Es
curioso que cuando llega el momento culminante que Jesús había anunciado nadie
estaba allí para contemplar su victoria sobre la muerte. Nadie vio la
Resurrección del Señor. Sí, que las gentes del lugar no se privaron de ver el
drama esperpéntico de la Pasión, la humillación profunda, el destrozo
psicológico y material del alma y del cuerpo de Jesús, la victoria de la
malicia, el triunfo del mal.
No
conocemos cómo y cuándo Resucitó el Señor. Lo cierto es que nada ni nadie
pudieron impedir que la tumba se abriera, y aparecieran en su interior las
vendas de lino, y el paño que habían colocado sobre la cabeza de Jesús, doblado
y colocado aparte. Este es el testimonio, la tumba vacía, que movió a los
discípulos a recordar las palabras de Jesús, a ver que todo se había cumplido, a
creer y adherirse por completo.
De
quedar así, la duda se habría sembrado. Así lo pretendieron los mismos que
condenaron y ejecutaron al inocente por excelencia.
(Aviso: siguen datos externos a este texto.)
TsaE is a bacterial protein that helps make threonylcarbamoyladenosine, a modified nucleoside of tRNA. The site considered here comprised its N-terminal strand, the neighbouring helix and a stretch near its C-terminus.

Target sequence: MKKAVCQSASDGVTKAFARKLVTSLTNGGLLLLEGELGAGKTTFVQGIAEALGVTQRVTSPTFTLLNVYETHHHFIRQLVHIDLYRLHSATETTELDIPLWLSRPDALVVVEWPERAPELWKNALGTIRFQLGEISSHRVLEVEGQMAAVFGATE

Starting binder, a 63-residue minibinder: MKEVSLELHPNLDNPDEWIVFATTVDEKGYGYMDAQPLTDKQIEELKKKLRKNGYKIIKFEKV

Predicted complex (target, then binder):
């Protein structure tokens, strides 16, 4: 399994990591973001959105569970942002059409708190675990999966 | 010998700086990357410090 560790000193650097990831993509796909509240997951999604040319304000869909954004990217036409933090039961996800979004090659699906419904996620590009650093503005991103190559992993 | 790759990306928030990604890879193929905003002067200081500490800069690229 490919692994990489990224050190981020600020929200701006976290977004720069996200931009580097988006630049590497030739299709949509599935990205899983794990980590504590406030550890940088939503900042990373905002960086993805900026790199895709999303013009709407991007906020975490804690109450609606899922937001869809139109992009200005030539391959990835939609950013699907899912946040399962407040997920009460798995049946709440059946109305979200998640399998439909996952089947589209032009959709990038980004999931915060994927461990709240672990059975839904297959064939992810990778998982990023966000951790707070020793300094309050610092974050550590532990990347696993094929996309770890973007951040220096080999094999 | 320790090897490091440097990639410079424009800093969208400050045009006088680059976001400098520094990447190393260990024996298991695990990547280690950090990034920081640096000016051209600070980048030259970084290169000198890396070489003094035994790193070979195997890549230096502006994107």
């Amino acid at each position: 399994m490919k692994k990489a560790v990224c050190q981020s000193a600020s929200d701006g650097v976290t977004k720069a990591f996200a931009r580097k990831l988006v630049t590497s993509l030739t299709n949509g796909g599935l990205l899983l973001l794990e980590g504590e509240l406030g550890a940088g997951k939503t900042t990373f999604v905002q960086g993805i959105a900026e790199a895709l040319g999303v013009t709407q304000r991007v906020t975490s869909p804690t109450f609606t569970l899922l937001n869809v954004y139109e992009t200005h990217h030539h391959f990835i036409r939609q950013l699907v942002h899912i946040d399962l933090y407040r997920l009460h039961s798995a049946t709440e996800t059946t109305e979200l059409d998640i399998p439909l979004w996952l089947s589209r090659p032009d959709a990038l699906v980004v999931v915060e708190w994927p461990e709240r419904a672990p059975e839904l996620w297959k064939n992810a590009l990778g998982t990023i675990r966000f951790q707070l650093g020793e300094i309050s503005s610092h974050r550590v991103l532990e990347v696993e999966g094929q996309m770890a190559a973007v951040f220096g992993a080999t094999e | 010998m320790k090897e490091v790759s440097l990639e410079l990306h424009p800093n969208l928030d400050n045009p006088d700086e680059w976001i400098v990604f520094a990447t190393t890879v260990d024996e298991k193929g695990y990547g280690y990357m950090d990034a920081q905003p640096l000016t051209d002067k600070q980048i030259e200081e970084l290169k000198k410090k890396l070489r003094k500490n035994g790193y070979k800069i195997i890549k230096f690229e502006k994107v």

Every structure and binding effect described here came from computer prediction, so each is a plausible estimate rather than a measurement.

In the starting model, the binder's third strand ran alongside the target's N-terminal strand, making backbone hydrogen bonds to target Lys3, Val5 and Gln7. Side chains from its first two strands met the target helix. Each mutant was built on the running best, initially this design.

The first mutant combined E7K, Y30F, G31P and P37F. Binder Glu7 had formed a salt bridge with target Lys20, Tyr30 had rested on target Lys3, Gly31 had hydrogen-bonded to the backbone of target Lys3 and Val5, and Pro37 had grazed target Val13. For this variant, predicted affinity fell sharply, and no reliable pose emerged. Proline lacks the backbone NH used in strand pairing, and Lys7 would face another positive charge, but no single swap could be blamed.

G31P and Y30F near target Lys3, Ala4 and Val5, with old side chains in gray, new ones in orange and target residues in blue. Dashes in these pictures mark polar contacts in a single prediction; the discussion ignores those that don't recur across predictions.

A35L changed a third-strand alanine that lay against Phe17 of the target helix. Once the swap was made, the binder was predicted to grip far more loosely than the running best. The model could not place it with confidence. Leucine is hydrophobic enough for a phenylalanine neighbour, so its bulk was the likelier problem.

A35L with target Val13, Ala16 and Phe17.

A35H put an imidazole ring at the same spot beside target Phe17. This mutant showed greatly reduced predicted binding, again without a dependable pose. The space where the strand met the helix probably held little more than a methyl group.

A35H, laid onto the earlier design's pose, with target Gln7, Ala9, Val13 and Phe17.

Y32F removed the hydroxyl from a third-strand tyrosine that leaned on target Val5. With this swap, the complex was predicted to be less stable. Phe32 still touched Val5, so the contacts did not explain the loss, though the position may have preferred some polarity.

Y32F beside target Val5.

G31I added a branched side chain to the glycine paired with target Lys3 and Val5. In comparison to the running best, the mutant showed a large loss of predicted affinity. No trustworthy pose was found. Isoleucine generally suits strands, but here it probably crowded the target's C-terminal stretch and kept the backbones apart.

Pero es el mismo Señor,
quien rompe los esquemas y planteamientos humanos cuando hace a María Magdalena
el regalo de ser la primera en verle y escucharle, el regalo de colmar el vacío
del corazón que estuvo al pie de la cruz, y llenar el vacío de la tumba con el
mandato de ser la primera en comunicar la alegría de la buena nueva a sus
hermanos que estaban ocultos por miedo.
A
partir de este instante comienza una cadena testimonial que ininterrumpidamente
llega hasta nosotros en verdad; que nos permite gritar y cantar: ¡Mi alegría,
Cristo, ha resucitado!, como hacía San Serafín de Sarov.